Which is all fine and good- for Scott Kurtz. Penny Arcade chipped in yesterday as well:
*** Some people just say the same thing over and over again – how will Scott make money giving away his strip for free? How will he do it? They await his failure with delectation. I have news for those people, these lampreys fucking latched on to the ground down bones of an old order: Scott Kurtz is already a success. Idiots. He has a monthly book through Image, and characters millions of people love. He can’t fail. All he can do is remain Awesome. I know you’re looking forward to seeing another young buck go down. You go ahead, you ride your fucking corpse to the bottom of the sea. You can say hi to all the other outmoded exiles from modern life. ***
Outmoded exiles like, say, all those internet animation sites that based their model on offering free content without a pre-existing fan base.

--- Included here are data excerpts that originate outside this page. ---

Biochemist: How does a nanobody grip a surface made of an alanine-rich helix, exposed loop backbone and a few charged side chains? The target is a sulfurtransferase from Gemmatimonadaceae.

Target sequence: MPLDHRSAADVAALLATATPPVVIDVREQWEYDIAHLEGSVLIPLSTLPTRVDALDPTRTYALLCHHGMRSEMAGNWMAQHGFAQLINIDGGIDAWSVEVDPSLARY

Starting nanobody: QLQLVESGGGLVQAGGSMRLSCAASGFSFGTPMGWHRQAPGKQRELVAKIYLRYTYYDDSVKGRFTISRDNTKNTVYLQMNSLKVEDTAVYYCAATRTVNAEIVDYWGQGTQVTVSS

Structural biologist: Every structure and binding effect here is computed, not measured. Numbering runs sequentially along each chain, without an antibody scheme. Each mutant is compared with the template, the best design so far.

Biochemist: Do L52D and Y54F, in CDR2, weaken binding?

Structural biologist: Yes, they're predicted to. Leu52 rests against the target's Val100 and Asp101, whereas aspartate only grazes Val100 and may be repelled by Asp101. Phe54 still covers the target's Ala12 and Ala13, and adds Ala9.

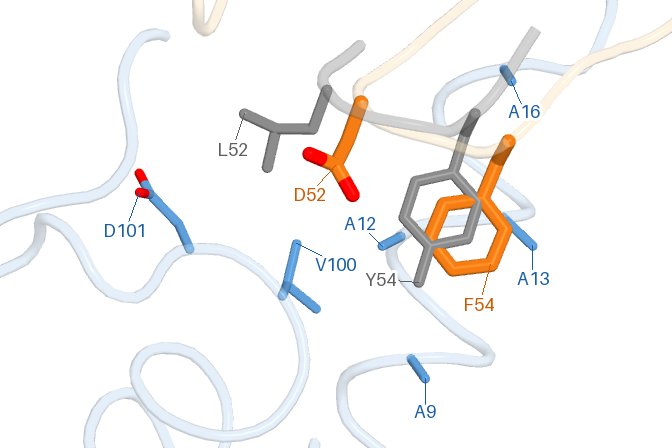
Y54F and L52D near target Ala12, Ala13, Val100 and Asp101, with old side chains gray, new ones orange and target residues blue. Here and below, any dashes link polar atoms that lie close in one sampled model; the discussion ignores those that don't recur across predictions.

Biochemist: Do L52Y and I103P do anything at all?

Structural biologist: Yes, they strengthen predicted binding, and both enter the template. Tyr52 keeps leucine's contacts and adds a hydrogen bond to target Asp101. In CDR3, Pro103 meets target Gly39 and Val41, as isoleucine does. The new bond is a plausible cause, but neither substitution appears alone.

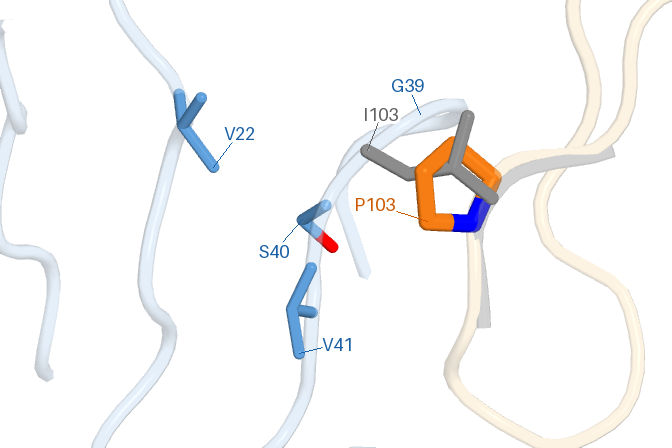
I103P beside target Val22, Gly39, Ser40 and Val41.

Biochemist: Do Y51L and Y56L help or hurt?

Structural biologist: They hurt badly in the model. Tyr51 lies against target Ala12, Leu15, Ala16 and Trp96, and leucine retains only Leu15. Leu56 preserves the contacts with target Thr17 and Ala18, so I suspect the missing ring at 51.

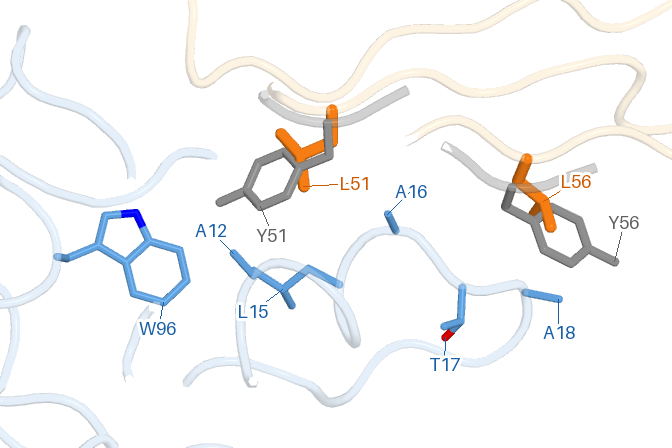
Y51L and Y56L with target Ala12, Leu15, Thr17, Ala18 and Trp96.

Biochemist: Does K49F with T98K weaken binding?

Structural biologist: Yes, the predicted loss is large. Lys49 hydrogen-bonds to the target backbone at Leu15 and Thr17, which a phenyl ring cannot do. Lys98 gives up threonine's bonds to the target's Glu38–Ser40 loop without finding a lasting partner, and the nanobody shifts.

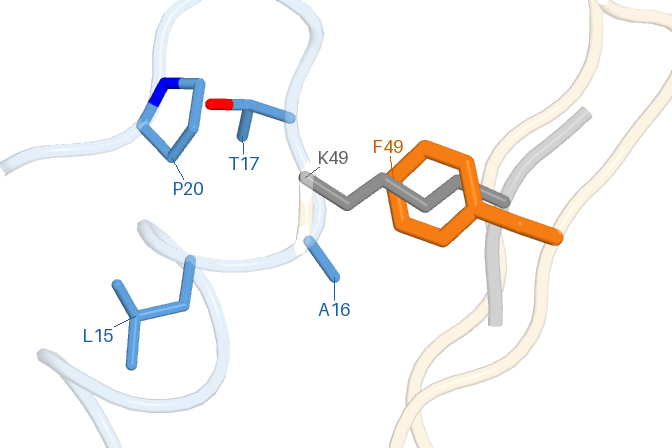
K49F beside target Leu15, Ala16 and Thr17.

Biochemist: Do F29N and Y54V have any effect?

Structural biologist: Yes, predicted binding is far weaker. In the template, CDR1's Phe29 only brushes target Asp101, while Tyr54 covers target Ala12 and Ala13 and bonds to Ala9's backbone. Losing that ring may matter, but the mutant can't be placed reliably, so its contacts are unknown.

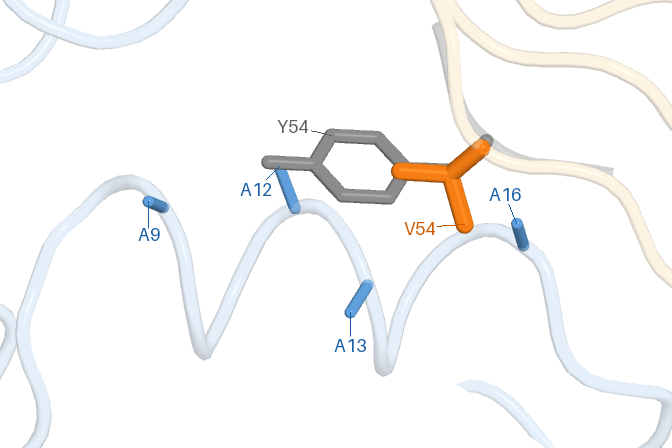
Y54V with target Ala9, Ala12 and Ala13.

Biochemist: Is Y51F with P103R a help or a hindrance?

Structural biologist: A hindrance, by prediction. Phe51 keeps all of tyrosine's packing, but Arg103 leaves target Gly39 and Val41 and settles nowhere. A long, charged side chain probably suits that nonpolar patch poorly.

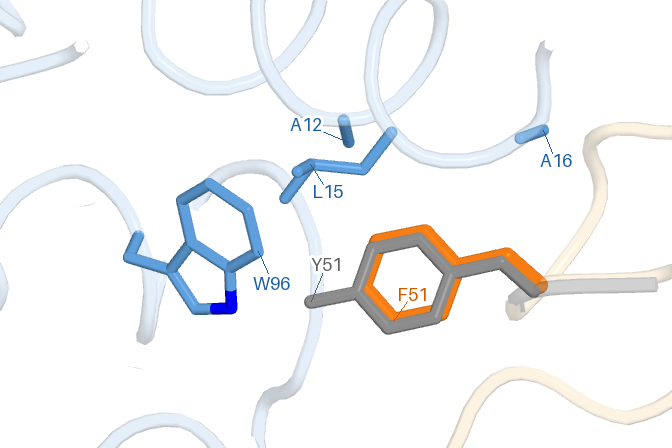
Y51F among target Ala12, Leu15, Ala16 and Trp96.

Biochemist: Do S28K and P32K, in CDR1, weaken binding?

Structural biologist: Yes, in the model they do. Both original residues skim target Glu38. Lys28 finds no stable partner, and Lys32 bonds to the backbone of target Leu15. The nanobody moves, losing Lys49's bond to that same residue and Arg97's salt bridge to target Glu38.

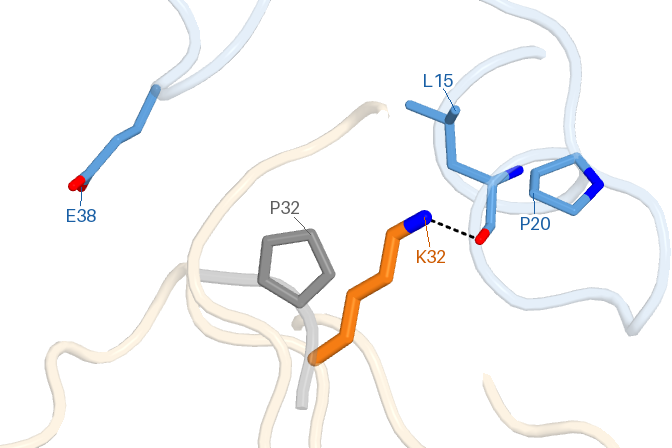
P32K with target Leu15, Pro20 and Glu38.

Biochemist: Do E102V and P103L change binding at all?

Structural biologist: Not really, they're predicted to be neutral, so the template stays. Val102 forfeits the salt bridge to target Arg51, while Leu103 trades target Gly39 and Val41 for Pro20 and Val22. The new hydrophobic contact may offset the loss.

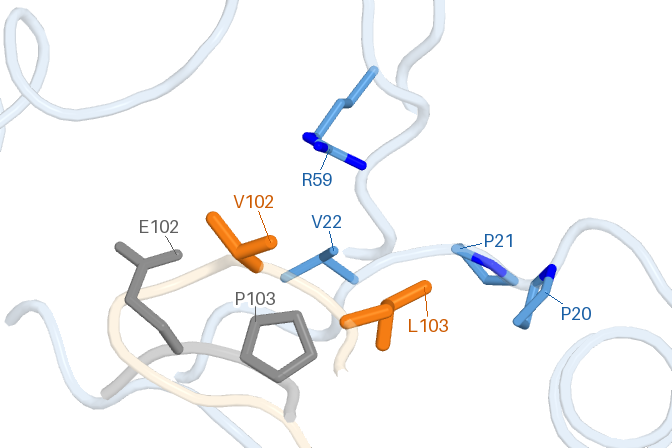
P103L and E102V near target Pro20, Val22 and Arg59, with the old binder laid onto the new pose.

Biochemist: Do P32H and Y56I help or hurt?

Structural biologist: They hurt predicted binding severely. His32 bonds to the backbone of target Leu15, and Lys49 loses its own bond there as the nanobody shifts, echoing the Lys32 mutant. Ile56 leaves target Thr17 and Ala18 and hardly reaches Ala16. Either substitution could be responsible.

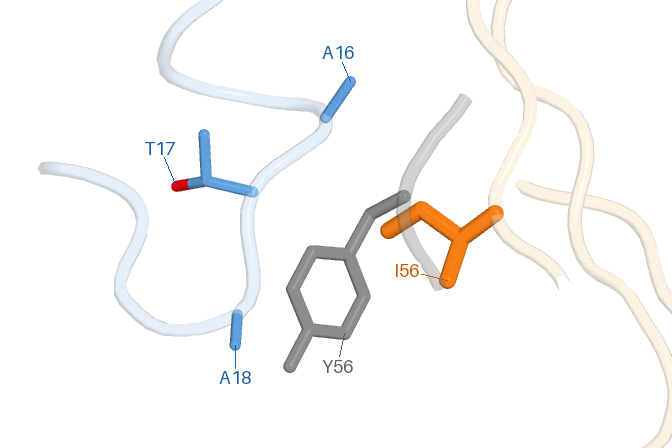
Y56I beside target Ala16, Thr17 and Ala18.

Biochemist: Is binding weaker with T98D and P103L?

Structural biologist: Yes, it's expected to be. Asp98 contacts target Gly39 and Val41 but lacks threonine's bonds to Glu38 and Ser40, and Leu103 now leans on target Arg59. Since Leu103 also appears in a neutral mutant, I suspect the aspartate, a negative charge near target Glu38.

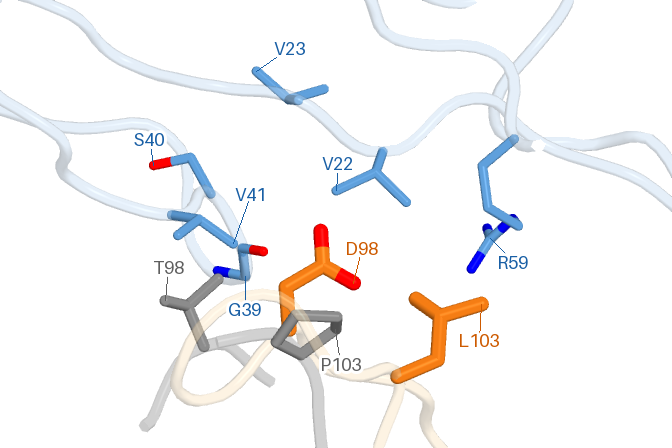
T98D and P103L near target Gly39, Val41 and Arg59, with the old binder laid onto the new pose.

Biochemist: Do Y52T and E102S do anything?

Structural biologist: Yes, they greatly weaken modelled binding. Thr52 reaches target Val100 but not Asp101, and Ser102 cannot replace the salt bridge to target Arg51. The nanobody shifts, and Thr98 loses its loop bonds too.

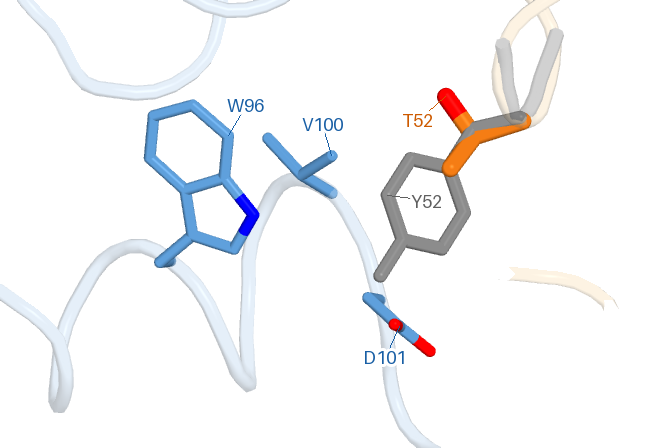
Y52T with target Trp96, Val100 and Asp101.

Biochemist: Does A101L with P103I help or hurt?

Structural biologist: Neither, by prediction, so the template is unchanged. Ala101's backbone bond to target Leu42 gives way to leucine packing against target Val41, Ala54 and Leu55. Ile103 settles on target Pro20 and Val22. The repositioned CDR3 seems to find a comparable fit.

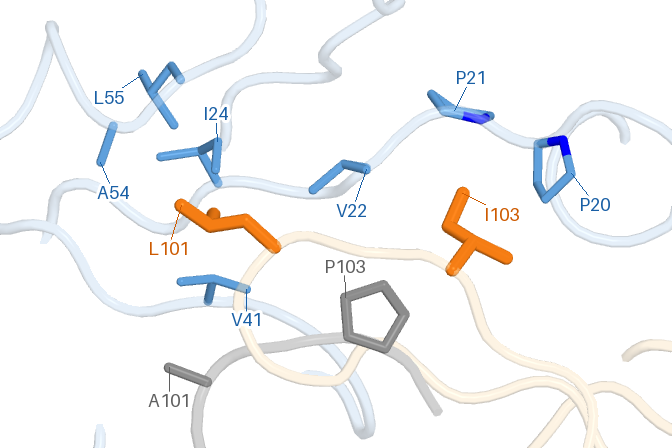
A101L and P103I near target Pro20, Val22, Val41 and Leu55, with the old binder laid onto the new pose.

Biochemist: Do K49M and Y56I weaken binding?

But I’m sure that’s different.
I love Penny Arcade, and Tycho is a verbal genius, but Jesus, these guys are starting to sound like the Ralph Nader of the cartoon world. The answer to “well, how will you complete in the face of this?” can’t be “we’re the wave of the future and we’re here to stay! Those syndicates won’t know what hit them!” Ummm… great. That explains how this will work… how?
Tycho has missed, as has Kurtz, the glaring fallacy of his business model- because they are successful. Of course that goes against a syndicate, the purpose of a syndicate is to make a comic successful. Their properties are investments. Whether you agree with their practices or not (and like Kurtz, I don’t) to say that your plan is better when your base model is the requirement to be successful in advance- something 99.9% of the people who would like this model to work aren’t- then it’s really grating to be offered invective when you point out the glaringly obvious fact that this new business model makes no sense whatsoever.
I don’t dismiss Kurtz’s plan- I would- and let me make this clear- LOVE for it to work. But in three weeks, no one has ratioanly answered this non-yet-successful cartoonist his simple question- how does this plan work when you’re not successful? How does the Scott Kurtz plan work for people who aren’t Scott Kurtz?
Great post, Shawn.
1337 people signed up -in-advance-
Of course they’re leet people. :)
But yes, it’s anecdotal. You or I or all of Silicon Valley reading blogs is a blip. 3000 people? That’s what percentage of the audience of NPR or Rush Limbaugh or Fox News or CNN or the New York Times, exactly?